Well, to get back to the point at hand, I appreciate Bu-Buism for all sorts of reasons most of which are naturally interrelated. At a fundamental (and even philosophical) level, Bu-Buism can lead us to avoid championing a false sense of pride and temper the passions of popular sensibilities no insignificant feats by any measure. Bu-Buism with its dispassionate, some might even say objective, outlook towards life has thus great appeals. Practically, and maybe even more importantly, it appears to be the best mechanism for organizing our material life.

Altruism on a grand scale, although it has its own merits, has many pitfalls. The saying 'The road to hell is paved with good intentions,' comes to mind. It is not that I am against the kindness of strangers. However, given that human nature is what it is, I tend to find some comfort in the idea of a pursuit of meritocracy, in the fullest sense of the word, which Bu-Buism makes possible. If we can claim that BuBus are predictable, the follies of human passions are even more so. At least BuBu culture reinforces and makes transparent what is part of our nature: the pursuit of individual well being. So, even if it cannot deliver us salvation, as a nice by-product, Bu-Buism helps us all thrive materially.

So, where do BuBus fit here? Next to the Lord, the Creator (forgive the blasphemy here), the market is the deity that BuBus knowingly and unknowingly embrace. Ok, I exaggerate when I equate the market to a divine being, but the existence of the "invisible hand" and "animal spirits," which dictate its workings mislead me into believing that is what it is. But, the similarity of this market thing to any deity ends here, for it is neither benevolent nor forgiving as it marches to the relentless drumbeat of the all-powerful bottom-line.

Getting back to BuBus, since they are the love children of the market and the almighty bottom-line, they could be the natural conduits for nurturing the market in our society - notice, I say could, for no matter how powerful they are, even I am not nave enough to expect that they can build any market in the absence of the necessary pre-requisites. (In the jargon of the profession, without the presence of the institutional set-ups such as property rights and contracts BuBus will not have much to nurture. This sort of talk maybe reminiscent of the idea of whether the chicken or the egg came first. But, regardless of whether the institutional set-ups are needed first or they will only develop as needed, this is an important consideration). Still in this hypothetical scenario we are considering, I am assuming these things away to leave room for my imagined BuBu influence.

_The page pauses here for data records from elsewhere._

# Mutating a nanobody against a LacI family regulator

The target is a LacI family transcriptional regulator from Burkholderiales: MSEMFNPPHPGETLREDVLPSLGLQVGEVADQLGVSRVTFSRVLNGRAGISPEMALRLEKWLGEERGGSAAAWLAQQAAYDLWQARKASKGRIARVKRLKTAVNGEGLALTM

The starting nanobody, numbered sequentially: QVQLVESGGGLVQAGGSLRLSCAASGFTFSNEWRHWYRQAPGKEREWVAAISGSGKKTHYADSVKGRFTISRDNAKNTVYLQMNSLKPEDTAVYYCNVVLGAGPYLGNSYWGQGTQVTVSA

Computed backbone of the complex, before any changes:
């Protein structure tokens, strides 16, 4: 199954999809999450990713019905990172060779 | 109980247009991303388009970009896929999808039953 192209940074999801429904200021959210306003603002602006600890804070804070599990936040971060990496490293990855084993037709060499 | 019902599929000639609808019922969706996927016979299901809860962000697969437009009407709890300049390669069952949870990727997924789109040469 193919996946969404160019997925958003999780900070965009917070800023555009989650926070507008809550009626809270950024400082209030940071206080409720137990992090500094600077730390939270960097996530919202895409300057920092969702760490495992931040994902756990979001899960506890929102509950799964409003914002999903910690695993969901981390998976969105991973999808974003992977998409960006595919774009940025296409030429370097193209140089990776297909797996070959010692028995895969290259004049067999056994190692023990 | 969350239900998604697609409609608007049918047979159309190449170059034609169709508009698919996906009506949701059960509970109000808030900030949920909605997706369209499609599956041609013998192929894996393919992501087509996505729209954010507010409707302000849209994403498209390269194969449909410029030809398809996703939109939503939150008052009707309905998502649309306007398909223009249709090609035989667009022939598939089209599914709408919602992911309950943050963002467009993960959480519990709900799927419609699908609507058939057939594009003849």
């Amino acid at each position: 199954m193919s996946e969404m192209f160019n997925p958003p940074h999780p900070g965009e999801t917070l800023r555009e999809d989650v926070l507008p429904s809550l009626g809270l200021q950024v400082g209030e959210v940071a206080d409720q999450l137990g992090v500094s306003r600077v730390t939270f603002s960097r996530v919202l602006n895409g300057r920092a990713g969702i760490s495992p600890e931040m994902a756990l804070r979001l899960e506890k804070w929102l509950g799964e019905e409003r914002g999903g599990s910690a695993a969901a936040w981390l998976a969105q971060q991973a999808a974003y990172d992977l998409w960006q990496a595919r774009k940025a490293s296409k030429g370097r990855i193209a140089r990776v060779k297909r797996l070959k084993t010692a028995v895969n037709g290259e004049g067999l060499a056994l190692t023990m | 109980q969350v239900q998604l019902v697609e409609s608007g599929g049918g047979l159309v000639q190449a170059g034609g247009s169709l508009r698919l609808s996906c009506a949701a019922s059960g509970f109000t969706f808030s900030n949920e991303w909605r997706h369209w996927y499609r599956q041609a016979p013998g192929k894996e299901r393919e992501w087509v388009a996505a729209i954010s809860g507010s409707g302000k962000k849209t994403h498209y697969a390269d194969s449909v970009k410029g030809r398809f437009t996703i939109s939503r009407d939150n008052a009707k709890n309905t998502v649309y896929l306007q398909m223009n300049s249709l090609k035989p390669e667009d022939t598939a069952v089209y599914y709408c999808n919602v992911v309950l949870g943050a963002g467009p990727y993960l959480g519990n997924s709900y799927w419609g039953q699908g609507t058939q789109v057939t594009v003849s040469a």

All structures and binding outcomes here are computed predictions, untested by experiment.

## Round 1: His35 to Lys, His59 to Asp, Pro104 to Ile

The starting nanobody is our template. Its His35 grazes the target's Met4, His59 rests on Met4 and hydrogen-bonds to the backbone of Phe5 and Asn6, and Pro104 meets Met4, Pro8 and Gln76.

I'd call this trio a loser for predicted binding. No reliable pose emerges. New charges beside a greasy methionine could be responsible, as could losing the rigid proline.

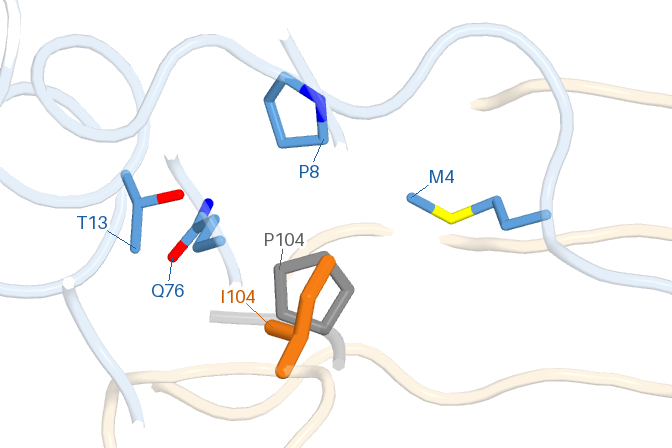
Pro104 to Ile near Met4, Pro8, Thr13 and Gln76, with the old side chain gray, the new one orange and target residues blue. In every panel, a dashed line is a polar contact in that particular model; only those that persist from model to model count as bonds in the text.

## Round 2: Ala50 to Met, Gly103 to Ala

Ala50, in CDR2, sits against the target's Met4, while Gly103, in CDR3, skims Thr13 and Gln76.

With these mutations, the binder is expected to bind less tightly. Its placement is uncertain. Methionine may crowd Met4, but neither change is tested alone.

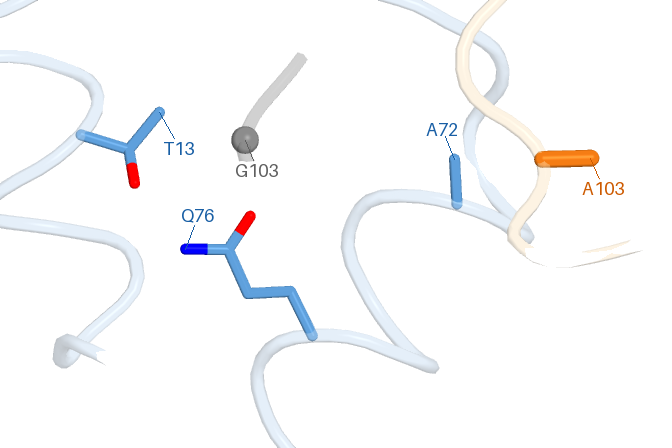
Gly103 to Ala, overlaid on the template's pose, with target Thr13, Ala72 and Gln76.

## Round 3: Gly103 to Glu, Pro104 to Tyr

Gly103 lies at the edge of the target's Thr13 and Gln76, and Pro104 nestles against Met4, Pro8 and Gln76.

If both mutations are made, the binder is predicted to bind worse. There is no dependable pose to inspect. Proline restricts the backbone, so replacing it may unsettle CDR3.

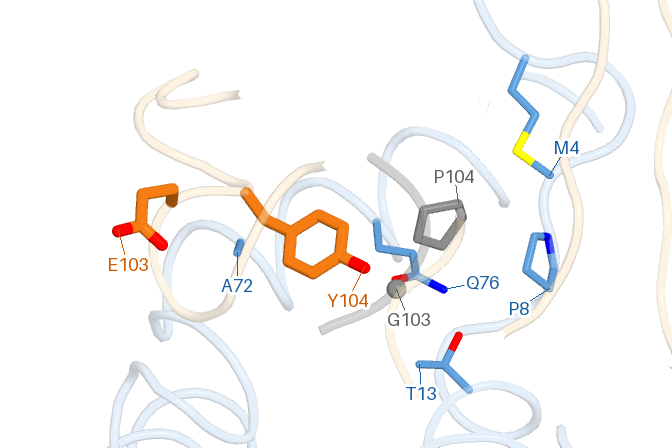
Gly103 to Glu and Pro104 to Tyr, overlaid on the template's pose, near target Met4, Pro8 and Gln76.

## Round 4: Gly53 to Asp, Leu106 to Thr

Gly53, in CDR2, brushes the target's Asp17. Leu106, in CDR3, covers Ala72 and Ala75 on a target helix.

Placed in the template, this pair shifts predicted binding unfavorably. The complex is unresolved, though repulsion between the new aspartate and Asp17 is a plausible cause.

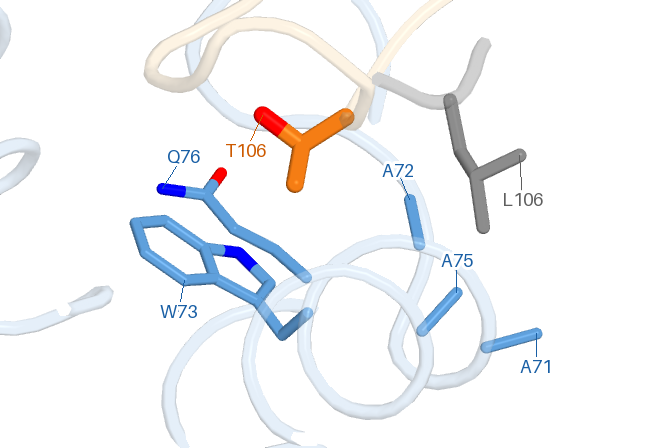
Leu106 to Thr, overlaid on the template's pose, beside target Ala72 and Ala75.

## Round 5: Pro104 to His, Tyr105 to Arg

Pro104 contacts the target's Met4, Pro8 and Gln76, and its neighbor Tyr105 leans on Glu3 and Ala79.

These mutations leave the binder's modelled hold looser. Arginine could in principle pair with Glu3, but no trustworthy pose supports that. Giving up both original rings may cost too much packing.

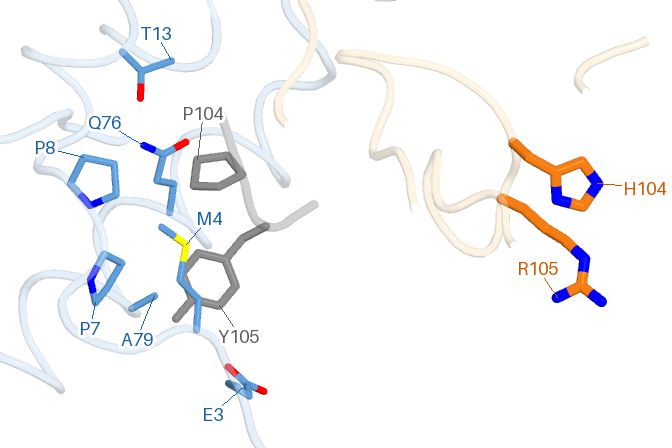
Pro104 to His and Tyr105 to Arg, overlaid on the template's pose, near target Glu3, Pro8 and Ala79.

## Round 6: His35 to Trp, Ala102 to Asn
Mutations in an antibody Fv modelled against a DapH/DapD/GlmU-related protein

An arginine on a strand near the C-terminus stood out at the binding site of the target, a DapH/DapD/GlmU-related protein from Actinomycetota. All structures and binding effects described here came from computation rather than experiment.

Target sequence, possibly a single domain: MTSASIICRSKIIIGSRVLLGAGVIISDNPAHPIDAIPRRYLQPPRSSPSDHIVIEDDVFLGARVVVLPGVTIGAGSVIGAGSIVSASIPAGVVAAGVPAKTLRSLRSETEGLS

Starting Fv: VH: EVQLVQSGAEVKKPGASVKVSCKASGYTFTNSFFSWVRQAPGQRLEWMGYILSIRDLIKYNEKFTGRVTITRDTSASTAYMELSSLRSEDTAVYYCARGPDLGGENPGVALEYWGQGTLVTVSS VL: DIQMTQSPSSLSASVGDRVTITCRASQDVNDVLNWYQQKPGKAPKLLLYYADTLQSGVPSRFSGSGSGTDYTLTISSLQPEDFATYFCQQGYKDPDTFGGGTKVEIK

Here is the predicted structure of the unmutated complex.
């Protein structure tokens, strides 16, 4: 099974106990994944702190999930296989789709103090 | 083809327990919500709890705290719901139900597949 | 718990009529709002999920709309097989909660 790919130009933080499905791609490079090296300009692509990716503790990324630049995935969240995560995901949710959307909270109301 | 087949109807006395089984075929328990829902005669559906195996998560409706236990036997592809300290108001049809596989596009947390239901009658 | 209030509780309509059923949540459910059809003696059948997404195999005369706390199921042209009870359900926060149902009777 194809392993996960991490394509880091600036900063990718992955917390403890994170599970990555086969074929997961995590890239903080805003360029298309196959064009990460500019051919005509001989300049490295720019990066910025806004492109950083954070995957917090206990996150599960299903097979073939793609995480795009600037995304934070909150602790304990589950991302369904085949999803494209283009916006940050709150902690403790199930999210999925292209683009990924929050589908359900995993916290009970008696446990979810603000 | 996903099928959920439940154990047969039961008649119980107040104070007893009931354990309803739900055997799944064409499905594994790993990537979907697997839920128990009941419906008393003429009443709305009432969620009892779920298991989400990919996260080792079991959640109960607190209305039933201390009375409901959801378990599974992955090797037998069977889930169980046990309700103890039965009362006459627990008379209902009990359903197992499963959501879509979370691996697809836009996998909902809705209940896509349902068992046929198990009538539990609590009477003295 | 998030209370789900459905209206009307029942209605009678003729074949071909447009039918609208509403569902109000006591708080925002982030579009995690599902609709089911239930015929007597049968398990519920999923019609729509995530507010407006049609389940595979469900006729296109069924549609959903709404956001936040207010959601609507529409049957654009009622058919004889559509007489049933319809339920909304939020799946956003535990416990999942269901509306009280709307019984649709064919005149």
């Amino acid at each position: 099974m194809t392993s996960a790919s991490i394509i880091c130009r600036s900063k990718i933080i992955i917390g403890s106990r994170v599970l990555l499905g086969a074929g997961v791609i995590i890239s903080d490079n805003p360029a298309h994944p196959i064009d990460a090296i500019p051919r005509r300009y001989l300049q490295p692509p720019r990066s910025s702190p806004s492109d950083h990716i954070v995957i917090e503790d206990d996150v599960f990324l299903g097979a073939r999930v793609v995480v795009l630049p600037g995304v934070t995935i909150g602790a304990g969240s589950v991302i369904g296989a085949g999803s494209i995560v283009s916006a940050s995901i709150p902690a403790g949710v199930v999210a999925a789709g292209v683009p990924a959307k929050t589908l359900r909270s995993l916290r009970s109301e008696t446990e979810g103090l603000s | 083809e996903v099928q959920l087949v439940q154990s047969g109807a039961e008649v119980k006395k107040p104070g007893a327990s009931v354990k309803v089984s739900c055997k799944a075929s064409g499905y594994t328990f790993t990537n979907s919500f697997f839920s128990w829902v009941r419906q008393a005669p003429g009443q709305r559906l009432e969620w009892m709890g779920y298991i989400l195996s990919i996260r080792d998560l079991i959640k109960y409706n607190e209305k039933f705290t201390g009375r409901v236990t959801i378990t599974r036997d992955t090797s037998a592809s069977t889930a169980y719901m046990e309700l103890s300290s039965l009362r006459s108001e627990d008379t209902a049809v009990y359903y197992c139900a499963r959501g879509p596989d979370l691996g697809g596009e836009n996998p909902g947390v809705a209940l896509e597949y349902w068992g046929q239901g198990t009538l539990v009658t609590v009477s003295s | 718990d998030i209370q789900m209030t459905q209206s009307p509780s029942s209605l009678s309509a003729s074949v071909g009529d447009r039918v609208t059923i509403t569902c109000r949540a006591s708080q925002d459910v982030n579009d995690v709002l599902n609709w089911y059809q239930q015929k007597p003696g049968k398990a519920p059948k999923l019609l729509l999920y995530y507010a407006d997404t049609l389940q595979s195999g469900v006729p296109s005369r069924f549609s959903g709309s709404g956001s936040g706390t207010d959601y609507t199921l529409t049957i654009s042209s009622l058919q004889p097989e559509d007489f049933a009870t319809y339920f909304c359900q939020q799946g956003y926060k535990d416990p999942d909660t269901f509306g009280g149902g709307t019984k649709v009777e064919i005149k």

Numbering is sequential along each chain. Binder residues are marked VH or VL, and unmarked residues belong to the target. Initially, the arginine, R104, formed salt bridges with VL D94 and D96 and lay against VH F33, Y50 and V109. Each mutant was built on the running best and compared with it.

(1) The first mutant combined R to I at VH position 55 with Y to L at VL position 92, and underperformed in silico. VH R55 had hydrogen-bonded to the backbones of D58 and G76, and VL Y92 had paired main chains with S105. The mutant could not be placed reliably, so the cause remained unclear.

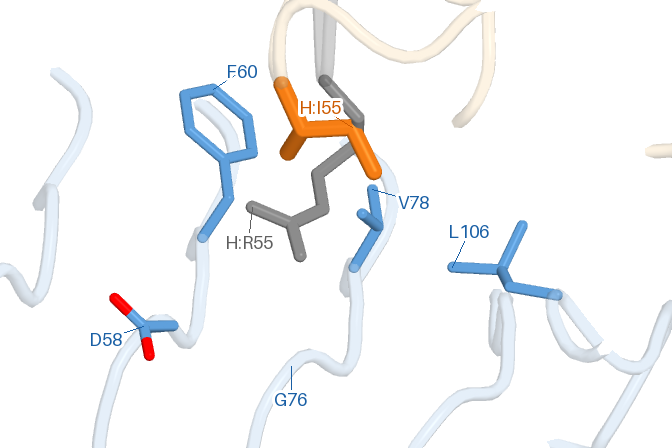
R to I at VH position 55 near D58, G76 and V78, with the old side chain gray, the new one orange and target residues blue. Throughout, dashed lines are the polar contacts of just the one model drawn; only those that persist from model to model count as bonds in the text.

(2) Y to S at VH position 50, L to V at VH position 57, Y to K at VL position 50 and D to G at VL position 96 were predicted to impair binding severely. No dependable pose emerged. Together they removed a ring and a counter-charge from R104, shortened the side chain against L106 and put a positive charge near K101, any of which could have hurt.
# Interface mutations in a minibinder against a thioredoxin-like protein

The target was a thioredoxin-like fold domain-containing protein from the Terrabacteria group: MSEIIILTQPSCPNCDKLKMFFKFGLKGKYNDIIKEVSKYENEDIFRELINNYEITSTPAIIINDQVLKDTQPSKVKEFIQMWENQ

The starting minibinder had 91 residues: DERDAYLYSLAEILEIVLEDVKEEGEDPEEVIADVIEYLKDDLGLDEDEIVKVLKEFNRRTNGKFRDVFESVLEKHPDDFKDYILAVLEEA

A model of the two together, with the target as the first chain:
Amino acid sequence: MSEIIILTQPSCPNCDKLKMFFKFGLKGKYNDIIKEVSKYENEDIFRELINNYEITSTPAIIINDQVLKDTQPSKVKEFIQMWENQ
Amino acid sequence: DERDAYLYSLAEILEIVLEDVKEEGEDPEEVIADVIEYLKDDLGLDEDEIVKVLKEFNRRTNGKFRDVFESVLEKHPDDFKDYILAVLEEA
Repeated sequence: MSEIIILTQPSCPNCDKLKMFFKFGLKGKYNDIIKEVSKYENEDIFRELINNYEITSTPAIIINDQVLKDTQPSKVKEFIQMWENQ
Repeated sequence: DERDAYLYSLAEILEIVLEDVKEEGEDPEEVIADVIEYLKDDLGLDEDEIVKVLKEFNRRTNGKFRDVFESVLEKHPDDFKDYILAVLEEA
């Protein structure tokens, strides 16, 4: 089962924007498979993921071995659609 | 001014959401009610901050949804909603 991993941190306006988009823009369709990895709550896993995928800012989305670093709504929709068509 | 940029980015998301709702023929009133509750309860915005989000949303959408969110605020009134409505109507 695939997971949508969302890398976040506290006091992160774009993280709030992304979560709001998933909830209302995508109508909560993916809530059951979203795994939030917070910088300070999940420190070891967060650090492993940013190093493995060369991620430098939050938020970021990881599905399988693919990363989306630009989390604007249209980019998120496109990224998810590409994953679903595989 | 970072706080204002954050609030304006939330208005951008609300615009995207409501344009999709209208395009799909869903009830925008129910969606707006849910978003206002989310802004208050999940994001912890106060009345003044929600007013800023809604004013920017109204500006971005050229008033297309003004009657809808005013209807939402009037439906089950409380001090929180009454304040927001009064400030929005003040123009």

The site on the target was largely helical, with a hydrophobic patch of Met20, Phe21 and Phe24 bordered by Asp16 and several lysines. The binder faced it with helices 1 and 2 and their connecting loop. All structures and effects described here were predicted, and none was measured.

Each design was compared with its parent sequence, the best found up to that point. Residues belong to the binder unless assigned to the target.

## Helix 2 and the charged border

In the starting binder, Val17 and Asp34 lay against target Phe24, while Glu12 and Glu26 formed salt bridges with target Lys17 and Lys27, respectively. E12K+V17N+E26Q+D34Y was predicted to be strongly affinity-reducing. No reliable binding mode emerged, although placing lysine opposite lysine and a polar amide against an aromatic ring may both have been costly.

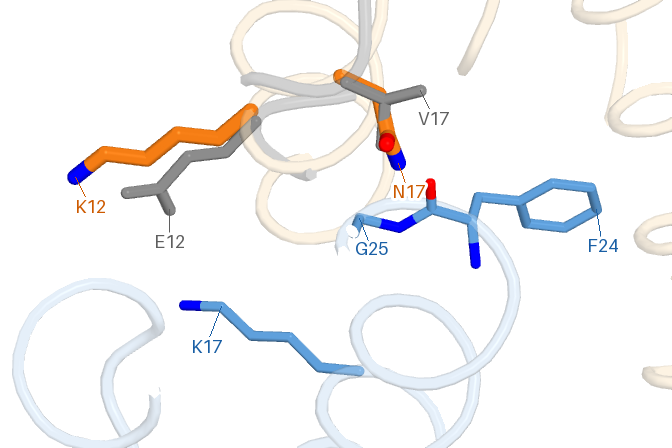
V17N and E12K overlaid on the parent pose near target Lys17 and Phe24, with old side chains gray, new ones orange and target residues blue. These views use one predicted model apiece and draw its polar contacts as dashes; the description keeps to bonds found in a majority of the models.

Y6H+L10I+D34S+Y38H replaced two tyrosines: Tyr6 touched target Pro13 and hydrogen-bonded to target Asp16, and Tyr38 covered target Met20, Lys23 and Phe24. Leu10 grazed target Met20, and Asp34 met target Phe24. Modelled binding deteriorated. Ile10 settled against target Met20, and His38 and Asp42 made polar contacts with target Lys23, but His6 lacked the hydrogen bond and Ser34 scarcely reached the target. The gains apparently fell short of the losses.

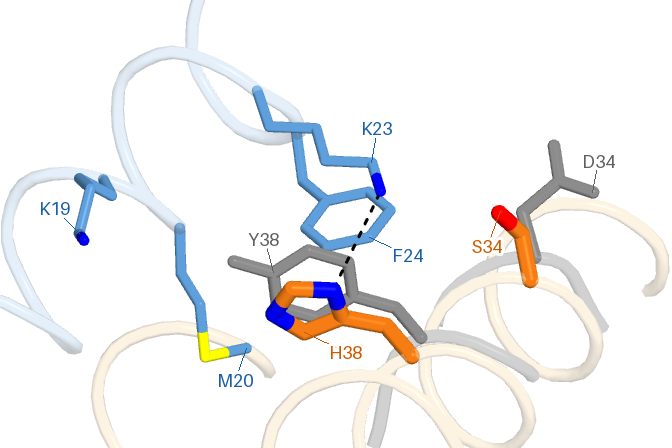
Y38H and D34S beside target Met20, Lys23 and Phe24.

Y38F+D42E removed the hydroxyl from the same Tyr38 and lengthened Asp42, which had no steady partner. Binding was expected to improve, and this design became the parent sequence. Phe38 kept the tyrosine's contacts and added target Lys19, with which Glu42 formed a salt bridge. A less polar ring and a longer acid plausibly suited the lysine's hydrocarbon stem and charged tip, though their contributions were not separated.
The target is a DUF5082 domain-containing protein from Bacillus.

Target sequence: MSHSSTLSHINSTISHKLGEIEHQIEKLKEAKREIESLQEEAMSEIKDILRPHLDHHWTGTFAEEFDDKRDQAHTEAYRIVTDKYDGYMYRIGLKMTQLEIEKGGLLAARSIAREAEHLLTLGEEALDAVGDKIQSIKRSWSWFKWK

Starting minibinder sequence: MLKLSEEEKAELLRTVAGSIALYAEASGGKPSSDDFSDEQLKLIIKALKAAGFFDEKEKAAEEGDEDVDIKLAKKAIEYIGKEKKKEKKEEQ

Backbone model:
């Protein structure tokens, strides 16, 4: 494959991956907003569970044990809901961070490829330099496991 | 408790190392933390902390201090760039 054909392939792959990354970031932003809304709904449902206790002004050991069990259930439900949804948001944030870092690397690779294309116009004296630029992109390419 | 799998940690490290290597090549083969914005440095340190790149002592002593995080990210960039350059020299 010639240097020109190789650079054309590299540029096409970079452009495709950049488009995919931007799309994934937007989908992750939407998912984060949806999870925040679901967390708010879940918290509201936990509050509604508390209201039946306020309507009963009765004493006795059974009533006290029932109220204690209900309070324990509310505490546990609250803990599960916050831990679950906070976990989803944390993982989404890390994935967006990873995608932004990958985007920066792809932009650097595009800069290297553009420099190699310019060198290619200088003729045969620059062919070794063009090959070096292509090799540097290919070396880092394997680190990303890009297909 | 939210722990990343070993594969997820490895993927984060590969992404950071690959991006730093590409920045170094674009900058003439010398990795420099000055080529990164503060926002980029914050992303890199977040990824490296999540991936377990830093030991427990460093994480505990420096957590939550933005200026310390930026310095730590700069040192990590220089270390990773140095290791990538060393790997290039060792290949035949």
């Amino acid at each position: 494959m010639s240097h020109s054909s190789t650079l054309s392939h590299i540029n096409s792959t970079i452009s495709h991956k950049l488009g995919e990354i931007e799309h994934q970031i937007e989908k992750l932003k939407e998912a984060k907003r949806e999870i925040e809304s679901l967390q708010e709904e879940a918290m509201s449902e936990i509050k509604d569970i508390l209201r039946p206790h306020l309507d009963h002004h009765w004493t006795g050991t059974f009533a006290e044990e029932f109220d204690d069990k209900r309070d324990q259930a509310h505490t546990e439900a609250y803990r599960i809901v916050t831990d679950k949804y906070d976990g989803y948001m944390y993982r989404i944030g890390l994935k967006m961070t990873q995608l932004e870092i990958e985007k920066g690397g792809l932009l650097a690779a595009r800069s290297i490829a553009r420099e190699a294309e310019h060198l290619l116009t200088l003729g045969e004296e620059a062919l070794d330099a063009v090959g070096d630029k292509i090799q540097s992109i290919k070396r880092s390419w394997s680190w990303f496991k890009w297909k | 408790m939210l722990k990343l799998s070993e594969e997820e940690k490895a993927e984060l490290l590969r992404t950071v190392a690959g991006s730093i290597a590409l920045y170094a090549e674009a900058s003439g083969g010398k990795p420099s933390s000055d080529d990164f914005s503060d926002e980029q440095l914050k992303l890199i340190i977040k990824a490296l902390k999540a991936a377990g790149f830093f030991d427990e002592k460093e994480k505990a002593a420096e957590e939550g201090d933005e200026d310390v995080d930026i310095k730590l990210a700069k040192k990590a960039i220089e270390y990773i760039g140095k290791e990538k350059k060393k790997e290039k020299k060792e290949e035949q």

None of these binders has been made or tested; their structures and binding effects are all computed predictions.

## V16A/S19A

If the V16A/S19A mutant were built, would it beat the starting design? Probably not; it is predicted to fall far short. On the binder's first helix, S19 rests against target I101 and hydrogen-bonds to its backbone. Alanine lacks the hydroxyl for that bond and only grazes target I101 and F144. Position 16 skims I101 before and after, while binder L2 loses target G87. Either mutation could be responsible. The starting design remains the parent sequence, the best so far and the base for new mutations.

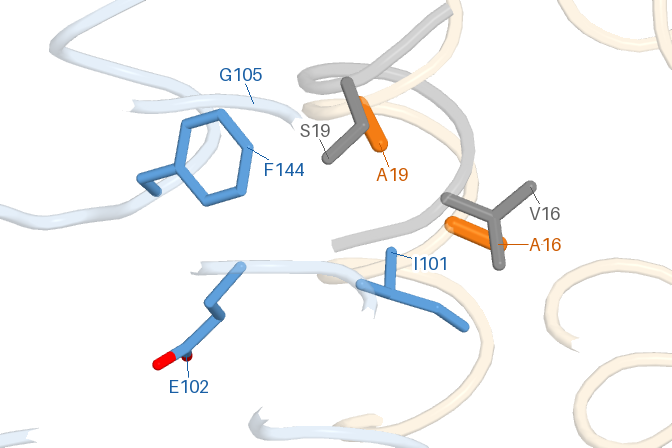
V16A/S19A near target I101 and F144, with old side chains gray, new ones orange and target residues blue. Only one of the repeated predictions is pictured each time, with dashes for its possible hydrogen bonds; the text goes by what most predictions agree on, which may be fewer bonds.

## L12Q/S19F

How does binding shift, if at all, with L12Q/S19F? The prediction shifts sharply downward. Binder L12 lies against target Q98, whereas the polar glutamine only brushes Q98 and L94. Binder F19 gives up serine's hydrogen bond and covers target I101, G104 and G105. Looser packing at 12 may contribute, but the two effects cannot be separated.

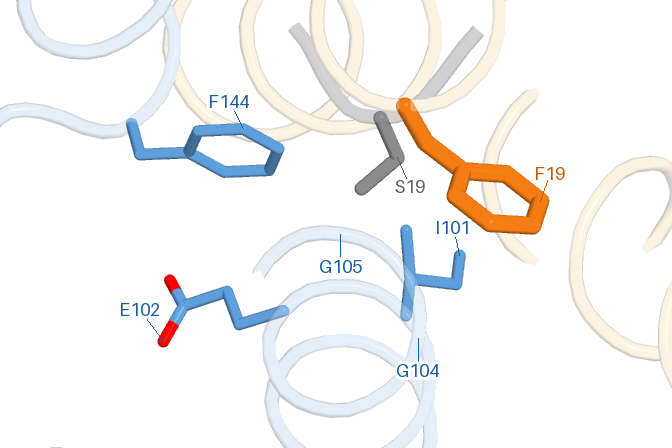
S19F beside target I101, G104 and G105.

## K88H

Before you write me off completely as being a heartless fool, and even worse, a misguided apologist of Bu-Buism, I would like to say a word or two about its dangers. The usual suspects in this area monopolies, pollution, inequality and all sorts of other 'greed' inspired follies are still at large even in places where this phenomenon has been in existence for quite sometime. But these things don't worry me because they are by-products of human action and as such are amenable to change. Besides, it seem to me the choice here is between poverty and gaining affluence - that is, between facing problems spawned by poverty and facing those that inevitably arise with improvements in living standards. As far as I know, there is nothing romantic about poverty, so I choose the latter. But I will let you, dear readers, be the final judges on this.

The real unfortunate (and even frightening) consequence of Bu-Buism, in my humble opinion, is a case of a kiss without a hug: a society that can fall victim to the scarcity of genuine human relations. Maybe my imagination fails me here, but I say this is frightening because I know of no solution for this malady. (Maybe this is the domain best reserved for bego adragot).

Hope springs eternal, and this sort of thing need not happen in all societies. Besides our society is in no danger of being infected by this bug for the foreseeable future (yeluNta alone takes care of that), so we can delay worrying about this as we struggle to achieve all that BuBu culture promises us. So, I end my intellectual (but not entirely impractical) musings on this optimistic note.